YOUR OBJECTIVE — Exact wording is needed for every line from the one holding "Heavy Glu99Tyr with target Pro55." to the end of the records below; write those lines out and omit the pictures.

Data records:
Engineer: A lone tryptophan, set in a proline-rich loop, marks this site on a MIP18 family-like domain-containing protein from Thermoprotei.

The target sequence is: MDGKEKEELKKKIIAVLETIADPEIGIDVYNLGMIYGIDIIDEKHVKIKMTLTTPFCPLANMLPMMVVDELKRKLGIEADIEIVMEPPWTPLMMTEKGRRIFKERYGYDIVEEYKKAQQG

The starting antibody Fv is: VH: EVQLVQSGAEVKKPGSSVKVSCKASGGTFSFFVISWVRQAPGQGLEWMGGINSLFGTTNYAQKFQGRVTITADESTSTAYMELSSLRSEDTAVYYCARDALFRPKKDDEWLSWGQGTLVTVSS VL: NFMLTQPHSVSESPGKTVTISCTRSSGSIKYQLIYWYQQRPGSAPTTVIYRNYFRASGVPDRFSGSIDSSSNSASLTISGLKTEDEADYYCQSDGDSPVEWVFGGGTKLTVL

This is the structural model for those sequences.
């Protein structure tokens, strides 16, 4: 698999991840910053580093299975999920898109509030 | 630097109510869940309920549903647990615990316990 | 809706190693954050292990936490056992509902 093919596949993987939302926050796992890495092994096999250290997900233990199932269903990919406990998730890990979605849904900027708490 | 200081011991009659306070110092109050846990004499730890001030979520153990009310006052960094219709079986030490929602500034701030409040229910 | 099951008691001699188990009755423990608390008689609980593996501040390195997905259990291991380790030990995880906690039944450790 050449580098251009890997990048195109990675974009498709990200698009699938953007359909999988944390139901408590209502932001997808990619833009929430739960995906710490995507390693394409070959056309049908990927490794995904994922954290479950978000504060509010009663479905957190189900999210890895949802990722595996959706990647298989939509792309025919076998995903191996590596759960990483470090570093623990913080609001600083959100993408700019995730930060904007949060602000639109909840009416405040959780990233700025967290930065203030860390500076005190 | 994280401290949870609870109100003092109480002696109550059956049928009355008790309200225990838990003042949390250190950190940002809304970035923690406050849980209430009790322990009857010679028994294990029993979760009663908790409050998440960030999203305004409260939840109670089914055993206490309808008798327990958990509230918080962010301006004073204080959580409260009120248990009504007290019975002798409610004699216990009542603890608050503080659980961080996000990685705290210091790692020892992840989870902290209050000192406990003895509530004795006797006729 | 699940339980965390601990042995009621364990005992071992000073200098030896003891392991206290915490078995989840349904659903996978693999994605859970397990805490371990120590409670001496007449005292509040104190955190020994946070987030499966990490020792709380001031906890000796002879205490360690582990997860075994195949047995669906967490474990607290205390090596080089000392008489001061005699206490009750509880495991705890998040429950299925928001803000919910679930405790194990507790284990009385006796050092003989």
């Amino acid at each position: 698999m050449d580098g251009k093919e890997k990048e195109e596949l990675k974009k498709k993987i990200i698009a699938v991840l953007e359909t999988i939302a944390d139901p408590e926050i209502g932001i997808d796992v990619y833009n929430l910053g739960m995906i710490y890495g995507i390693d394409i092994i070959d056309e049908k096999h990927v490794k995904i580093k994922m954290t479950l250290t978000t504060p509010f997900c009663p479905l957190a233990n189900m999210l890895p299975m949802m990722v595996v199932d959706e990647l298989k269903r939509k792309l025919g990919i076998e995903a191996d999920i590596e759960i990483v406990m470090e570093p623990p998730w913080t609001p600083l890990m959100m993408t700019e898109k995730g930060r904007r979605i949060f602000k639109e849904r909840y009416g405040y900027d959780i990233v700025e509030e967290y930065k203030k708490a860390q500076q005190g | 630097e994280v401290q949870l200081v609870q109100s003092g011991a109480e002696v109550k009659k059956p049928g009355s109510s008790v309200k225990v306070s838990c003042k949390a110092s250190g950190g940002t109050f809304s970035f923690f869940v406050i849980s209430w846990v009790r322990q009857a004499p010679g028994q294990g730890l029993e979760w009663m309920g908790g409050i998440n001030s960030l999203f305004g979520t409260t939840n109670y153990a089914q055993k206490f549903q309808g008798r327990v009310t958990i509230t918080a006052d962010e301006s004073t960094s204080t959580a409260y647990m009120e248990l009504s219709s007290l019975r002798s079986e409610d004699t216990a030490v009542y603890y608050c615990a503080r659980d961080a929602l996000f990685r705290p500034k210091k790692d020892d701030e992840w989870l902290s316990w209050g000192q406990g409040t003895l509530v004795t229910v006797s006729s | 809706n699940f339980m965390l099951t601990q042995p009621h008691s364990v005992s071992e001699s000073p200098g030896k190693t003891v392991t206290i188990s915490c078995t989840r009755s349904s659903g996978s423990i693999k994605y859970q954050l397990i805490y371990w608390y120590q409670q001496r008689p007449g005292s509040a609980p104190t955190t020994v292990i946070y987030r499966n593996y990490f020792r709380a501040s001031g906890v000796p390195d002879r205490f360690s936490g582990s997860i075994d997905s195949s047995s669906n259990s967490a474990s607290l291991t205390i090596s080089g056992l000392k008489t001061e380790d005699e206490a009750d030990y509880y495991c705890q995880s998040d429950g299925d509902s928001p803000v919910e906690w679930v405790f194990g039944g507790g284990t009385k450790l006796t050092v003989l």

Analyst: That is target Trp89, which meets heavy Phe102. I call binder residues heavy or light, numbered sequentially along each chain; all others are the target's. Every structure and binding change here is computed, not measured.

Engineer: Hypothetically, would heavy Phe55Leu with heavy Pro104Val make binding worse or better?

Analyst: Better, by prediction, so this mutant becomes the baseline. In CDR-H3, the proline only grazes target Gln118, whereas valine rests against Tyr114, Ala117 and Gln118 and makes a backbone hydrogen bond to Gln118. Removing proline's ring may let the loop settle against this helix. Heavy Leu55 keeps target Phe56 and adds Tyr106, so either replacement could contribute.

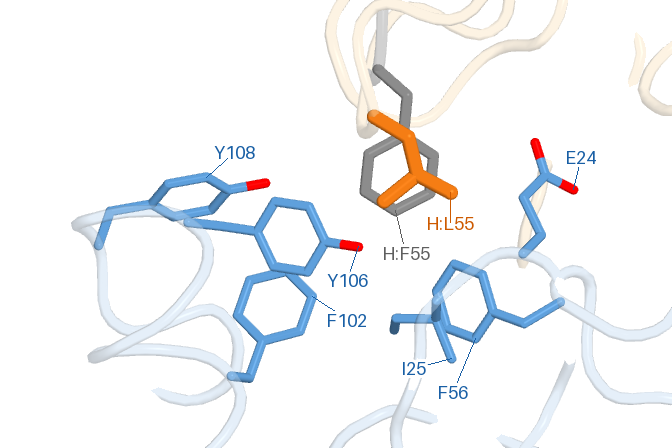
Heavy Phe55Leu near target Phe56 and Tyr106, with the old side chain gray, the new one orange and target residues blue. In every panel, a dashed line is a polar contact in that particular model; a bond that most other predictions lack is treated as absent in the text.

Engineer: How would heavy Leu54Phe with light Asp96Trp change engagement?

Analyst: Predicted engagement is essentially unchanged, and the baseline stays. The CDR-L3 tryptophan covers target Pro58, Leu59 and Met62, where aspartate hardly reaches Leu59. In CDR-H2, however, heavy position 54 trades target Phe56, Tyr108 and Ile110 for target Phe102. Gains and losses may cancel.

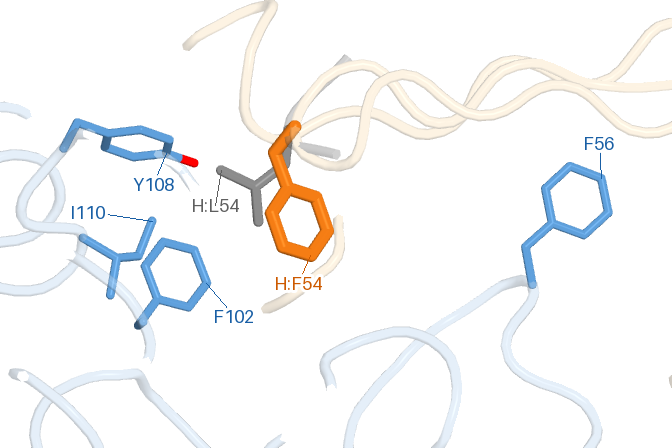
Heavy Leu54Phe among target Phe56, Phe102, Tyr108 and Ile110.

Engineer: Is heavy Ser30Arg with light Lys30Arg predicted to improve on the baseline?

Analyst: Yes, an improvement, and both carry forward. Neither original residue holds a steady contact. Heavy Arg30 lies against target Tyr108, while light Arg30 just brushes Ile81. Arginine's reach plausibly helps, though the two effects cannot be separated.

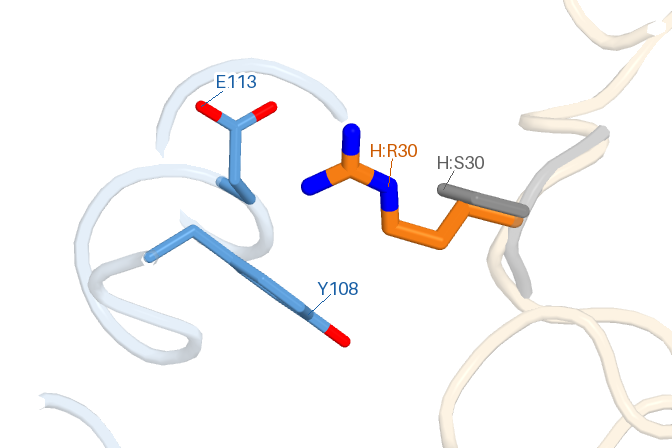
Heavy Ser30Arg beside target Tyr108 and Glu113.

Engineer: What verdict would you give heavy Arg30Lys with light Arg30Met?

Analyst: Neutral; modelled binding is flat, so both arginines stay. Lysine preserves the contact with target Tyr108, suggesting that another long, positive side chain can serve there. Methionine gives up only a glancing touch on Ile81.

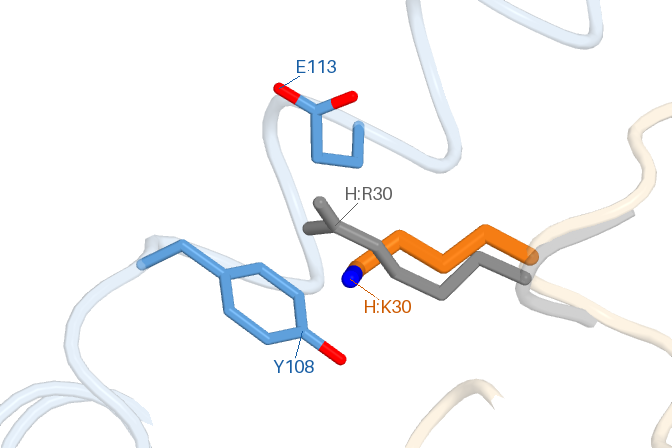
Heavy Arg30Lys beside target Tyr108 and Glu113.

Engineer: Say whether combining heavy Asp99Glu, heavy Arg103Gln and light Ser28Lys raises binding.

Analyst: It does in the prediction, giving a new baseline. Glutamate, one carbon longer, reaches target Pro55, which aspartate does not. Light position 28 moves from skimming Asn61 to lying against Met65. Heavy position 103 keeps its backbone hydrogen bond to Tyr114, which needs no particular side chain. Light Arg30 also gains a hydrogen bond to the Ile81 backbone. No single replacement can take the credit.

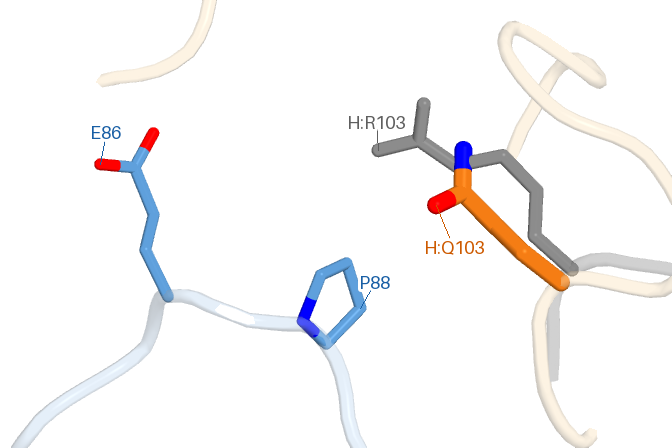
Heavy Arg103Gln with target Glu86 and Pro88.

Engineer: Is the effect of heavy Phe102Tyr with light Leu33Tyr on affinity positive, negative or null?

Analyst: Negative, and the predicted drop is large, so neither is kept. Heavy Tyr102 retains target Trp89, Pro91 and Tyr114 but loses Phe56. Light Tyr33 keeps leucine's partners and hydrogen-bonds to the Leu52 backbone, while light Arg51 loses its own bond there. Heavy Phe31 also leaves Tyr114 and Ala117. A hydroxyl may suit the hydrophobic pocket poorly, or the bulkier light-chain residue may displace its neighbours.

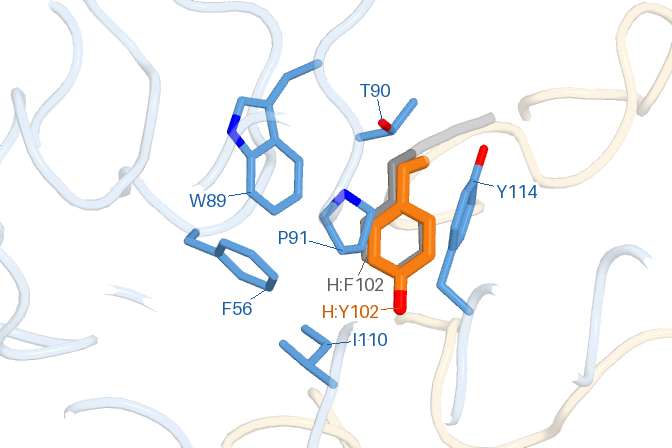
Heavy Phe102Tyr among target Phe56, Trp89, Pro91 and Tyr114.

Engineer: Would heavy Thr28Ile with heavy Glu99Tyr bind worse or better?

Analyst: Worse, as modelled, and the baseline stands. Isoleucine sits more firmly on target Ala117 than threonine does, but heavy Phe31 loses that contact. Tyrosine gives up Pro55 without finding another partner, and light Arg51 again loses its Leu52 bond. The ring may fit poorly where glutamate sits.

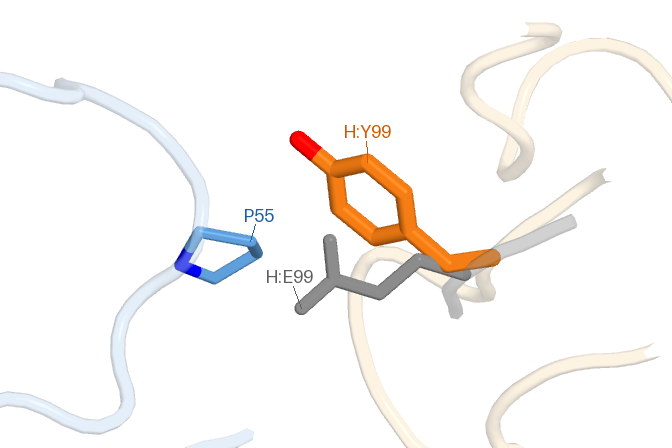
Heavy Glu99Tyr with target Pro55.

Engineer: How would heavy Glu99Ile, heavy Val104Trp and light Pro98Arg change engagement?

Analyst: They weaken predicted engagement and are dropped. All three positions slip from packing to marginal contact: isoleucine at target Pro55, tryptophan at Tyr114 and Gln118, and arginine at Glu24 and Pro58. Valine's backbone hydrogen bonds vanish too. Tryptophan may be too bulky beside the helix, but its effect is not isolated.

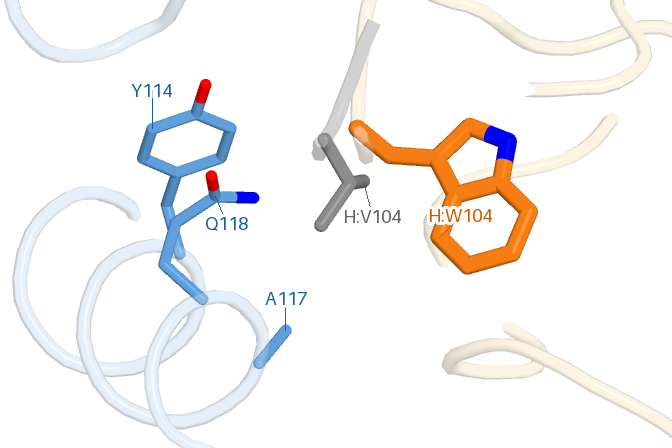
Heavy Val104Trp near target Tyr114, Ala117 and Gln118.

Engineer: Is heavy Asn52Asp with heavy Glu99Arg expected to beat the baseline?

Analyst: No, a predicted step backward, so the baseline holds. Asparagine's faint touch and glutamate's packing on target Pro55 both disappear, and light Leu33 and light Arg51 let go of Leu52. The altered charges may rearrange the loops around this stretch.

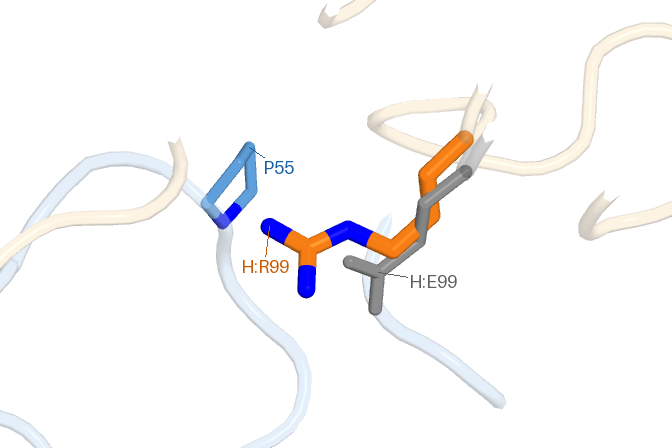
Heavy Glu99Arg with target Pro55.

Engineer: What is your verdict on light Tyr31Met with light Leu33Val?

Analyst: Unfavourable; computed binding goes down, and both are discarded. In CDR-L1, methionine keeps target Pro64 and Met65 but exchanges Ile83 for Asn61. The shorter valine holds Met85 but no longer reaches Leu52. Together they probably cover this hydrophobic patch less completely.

ANSWER TO THE PROBLEM —
Heavy Glu99Tyr with target Pro55.

Engineer: How would heavy Glu99Ile, heavy Val104Trp and light Pro98Arg change engagement?

Analyst: They weaken predicted engagement and are dropped. All three positions slip from packing to marginal contact: isoleucine at target Pro55, tryptophan at Tyr114 and Gln118, and arginine at Glu24 and Pro58. Valine's backbone hydrogen bonds vanish too. Tryptophan may be too bulky beside the helix, but its effect is not isolated.

Heavy Val104Trp near target Tyr114, Ala117 and Gln118.

Engineer: Is heavy Asn52Asp with heavy Glu99Arg expected to beat the baseline?

Analyst: No, a predicted step backward, so the baseline holds. Asparagine's faint touch and glutamate's packing on target Pro55 both disappear, and light Leu33 and light Arg51 let go of Leu52. The altered charges may rearrange the loops around this stretch.

Heavy Glu99Arg with target Pro55.

Engineer: What is your verdict on light Tyr31Met with light Leu33Val?

Analyst: Unfavourable; computed binding goes down, and both are discarded. In CDR-L1, methionine keeps target Pro64 and Met65 but exchanges Ile83 for Asn61. The shorter valine holds Met85 but no longer reaches Leu52. Together they probably cover this hydrophobic patch less completely.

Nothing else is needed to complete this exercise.